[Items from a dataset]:
>>

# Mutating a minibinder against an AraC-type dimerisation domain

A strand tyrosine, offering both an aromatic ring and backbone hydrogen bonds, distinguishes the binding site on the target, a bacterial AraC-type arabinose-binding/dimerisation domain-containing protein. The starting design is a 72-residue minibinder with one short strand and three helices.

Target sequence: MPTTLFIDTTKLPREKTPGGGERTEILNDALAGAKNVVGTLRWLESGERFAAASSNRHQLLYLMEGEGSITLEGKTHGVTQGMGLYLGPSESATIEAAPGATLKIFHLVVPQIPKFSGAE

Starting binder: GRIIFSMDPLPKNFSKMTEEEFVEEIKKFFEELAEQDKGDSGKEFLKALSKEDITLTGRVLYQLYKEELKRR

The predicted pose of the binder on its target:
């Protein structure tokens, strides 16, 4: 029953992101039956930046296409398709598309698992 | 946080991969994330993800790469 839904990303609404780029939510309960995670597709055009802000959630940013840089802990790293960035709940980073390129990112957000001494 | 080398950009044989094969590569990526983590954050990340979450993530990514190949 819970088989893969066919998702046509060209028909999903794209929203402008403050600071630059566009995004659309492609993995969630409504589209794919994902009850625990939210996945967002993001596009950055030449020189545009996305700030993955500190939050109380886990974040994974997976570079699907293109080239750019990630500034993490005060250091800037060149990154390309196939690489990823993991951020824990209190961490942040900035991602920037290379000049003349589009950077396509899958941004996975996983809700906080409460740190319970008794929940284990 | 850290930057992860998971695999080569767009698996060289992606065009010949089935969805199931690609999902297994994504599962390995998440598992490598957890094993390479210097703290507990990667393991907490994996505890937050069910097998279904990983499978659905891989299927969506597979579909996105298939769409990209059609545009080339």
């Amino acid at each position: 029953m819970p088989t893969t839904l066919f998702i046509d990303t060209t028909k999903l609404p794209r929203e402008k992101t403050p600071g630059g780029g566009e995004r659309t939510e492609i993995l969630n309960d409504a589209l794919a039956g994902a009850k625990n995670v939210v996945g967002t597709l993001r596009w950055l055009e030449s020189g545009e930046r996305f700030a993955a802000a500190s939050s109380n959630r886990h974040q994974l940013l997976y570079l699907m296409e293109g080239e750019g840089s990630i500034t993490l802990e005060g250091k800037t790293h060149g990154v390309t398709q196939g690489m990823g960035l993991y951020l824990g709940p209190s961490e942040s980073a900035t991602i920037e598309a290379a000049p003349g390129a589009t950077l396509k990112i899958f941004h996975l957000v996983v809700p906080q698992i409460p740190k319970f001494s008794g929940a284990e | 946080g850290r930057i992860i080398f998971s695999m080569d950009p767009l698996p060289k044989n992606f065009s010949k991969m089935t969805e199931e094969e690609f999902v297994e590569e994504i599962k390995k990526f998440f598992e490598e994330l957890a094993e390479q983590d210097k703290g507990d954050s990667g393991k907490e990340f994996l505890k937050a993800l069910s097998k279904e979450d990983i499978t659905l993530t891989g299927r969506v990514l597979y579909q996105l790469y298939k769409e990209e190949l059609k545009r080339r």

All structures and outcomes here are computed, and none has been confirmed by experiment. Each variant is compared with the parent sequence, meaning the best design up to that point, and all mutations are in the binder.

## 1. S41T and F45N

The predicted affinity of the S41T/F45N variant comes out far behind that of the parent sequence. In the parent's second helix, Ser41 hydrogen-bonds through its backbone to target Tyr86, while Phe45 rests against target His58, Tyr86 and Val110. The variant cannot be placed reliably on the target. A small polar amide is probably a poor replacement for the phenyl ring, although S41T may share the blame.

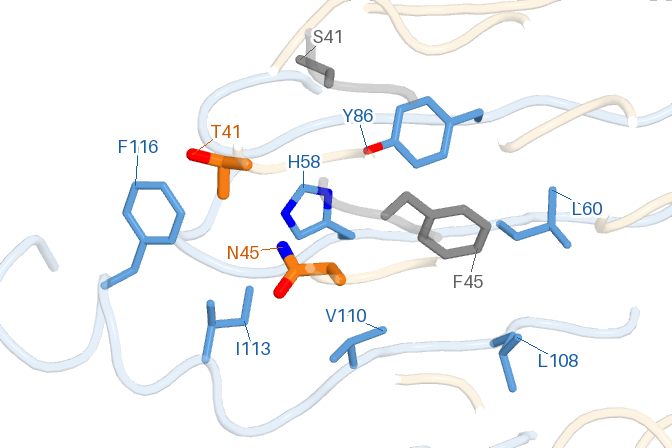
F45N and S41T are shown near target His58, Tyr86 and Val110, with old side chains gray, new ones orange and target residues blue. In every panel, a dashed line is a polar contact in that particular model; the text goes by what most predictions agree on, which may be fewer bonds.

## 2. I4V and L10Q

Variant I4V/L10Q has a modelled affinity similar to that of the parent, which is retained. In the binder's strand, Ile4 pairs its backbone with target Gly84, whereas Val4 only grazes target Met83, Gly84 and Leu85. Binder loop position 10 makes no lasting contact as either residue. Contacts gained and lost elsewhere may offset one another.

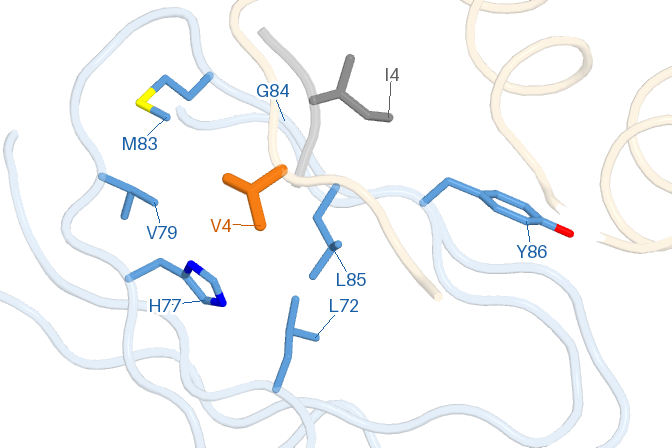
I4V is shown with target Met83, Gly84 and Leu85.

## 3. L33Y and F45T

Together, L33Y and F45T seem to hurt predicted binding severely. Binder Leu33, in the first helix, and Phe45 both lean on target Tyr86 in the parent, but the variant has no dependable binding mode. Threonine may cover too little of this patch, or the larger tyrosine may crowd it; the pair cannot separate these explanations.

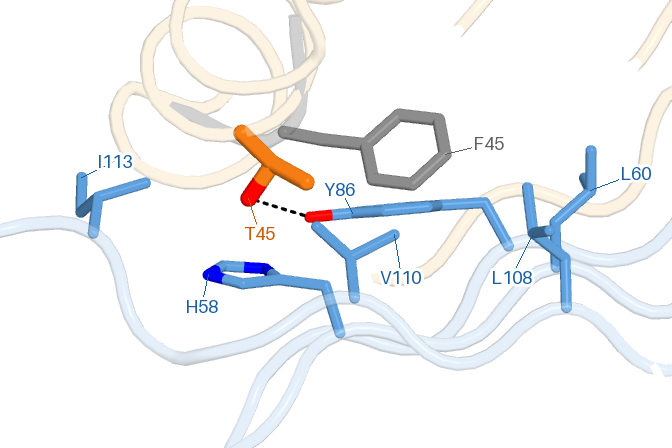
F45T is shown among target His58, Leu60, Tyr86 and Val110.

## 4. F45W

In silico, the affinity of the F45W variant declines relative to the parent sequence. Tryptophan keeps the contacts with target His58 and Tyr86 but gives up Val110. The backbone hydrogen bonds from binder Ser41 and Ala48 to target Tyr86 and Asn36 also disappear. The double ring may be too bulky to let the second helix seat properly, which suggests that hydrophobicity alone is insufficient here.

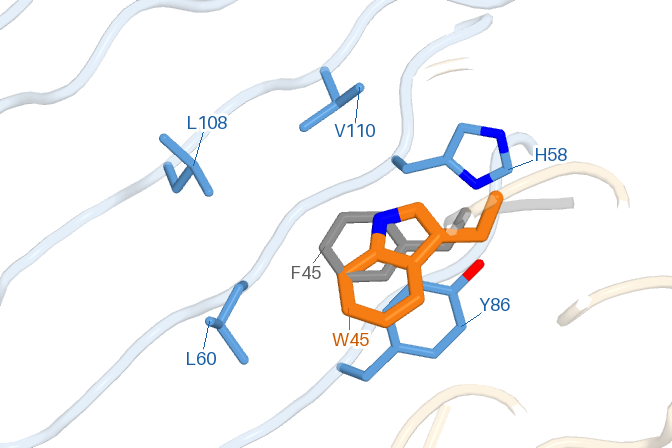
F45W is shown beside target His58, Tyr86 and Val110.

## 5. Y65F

<<

[WHAT IS NEEDED]: Please repeat the records above exactly, leaving every picture out.

[RESULT OF THIS TASK]:
# Mutating a minibinder against an AraC-type dimerisation domain

A strand tyrosine, offering both an aromatic ring and backbone hydrogen bonds, distinguishes the binding site on the target, a bacterial AraC-type arabinose-binding/dimerisation domain-containing protein. The starting design is a 72-residue minibinder with one short strand and three helices.

Target sequence: MPTTLFIDTTKLPREKTPGGGERTEILNDALAGAKNVVGTLRWLESGERFAAASSNRHQLLYLMEGEGSITLEGKTHGVTQGMGLYLGPSESATIEAAPGATLKIFHLVVPQIPKFSGAE

Starting binder: GRIIFSMDPLPKNFSKMTEEEFVEEIKKFFEELAEQDKGDSGKEFLKALSKEDITLTGRVLYQLYKEELKRR

The predicted pose of the binder on its target:
């Protein structure tokens, strides 16, 4: 029953992101039956930046296409398709598309698992 | 946080991969994330993800790469 839904990303609404780029939510309960995670597709055009802000959630940013840089802990790293960035709940980073390129990112957000001494 | 080398950009044989094969590569990526983590954050990340979450993530990514190949 819970088989893969066919998702046509060209028909999903794209929203402008403050600071630059566009995004659309492609993995969630409504589209794919994902009850625990939210996945967002993001596009950055030449020189545009996305700030993955500190939050109380886990974040994974997976570079699907293109080239750019990630500034993490005060250091800037060149990154390309196939690489990823993991951020824990209190961490942040900035991602920037290379000049003349589009950077396509899958941004996975996983809700906080409460740190319970008794929940284990 | 850290930057992860998971695999080569767009698996060289992606065009010949089935969805199931690609999902297994994504599962390995998440598992490598957890094993390479210097703290507990990667393991907490994996505890937050069910097998279904990983499978659905891989299927969506597979579909996105298939769409990209059609545009080339």
């Amino acid at each position: 029953m819970p088989t893969t839904l066919f998702i046509d990303t060209t028909k999903l609404p794209r929203e402008k992101t403050p600071g630059g780029g566009e995004r659309t939510e492609i993995l969630n309960d409504a589209l794919a039956g994902a009850k625990n995670v939210v996945g967002t597709l993001r596009w950055l055009e030449s020189g545009e930046r996305f700030a993955a802000a500190s939050s109380n959630r886990h974040q994974l940013l997976y570079l699907m296409e293109g080239e750019g840089s990630i500034t993490l802990e005060g250091k800037t790293h060149g990154v390309t398709q196939g690489m990823g960035l993991y951020l824990g709940p209190s961490e942040s980073a900035t991602i920037e598309a290379a000049p003349g390129a589009t950077l396509k990112i899958f941004h996975l957000v996983v809700p906080q698992i409460p740190k319970f001494s008794g929940a284990e | 946080g850290r930057i992860i080398f998971s695999m080569d950009p767009l698996p060289k044989n992606f065009s010949k991969m089935t969805e199931e094969e690609f999902v297994e590569e994504i599962k390995k990526f998440f598992e490598e994330l957890a094993e390479q983590d210097k703290g507990d954050s990667g393991k907490e990340f994996l505890k937050a993800l069910s097998k279904e979450d990983i499978t659905l993530t891989g299927r969506v990514l597979y579909q996105l790469y298939k769409e990209e190949l059609k545009r080339r």

All structures and outcomes here are computed, and none has been confirmed by experiment. Each variant is compared with the parent sequence, meaning the best design up to that point, and all mutations are in the binder.

## 1. S41T and F45N

The predicted affinity of the S41T/F45N variant comes out far behind that of the parent sequence. In the parent's second helix, Ser41 hydrogen-bonds through its backbone to target Tyr86, while Phe45 rests against target His58, Tyr86 and Val110. The variant cannot be placed reliably on the target. A small polar amide is probably a poor replacement for the phenyl ring, although S41T may share the blame.

F45N and S41T are shown near target His58, Tyr86 and Val110, with old side chains gray, new ones orange and target residues blue. In every panel, a dashed line is a polar contact in that particular model; the text goes by what most predictions agree on, which may be fewer bonds.

## 2. I4V and L10Q

Variant I4V/L10Q has a modelled affinity similar to that of the parent, which is retained. In the binder's strand, Ile4 pairs its backbone with target Gly84, whereas Val4 only grazes target Met83, Gly84 and Leu85. Binder loop position 10 makes no lasting contact as either residue. Contacts gained and lost elsewhere may offset one another.

I4V is shown with target Met83, Gly84 and Leu85.

## 3. L33Y and F45T

Together, L33Y and F45T seem to hurt predicted binding severely. Binder Leu33, in the first helix, and Phe45 both lean on target Tyr86 in the parent, but the variant has no dependable binding mode. Threonine may cover too little of this patch, or the larger tyrosine may crowd it; the pair cannot separate these explanations.

F45T is shown among target His58, Leu60, Tyr86 and Val110.

## 4. F45W

In silico, the affinity of the F45W variant declines relative to the parent sequence. Tryptophan keeps the contacts with target His58 and Tyr86 but gives up Val110. The backbone hydrogen bonds from binder Ser41 and Ala48 to target Tyr86 and Asn36 also disappear. The double ring may be too bulky to let the second helix seat properly, which suggests that hydrophobicity alone is insufficient here.

F45W is shown beside target His58, Tyr86 and Val110.

## 5. Y65F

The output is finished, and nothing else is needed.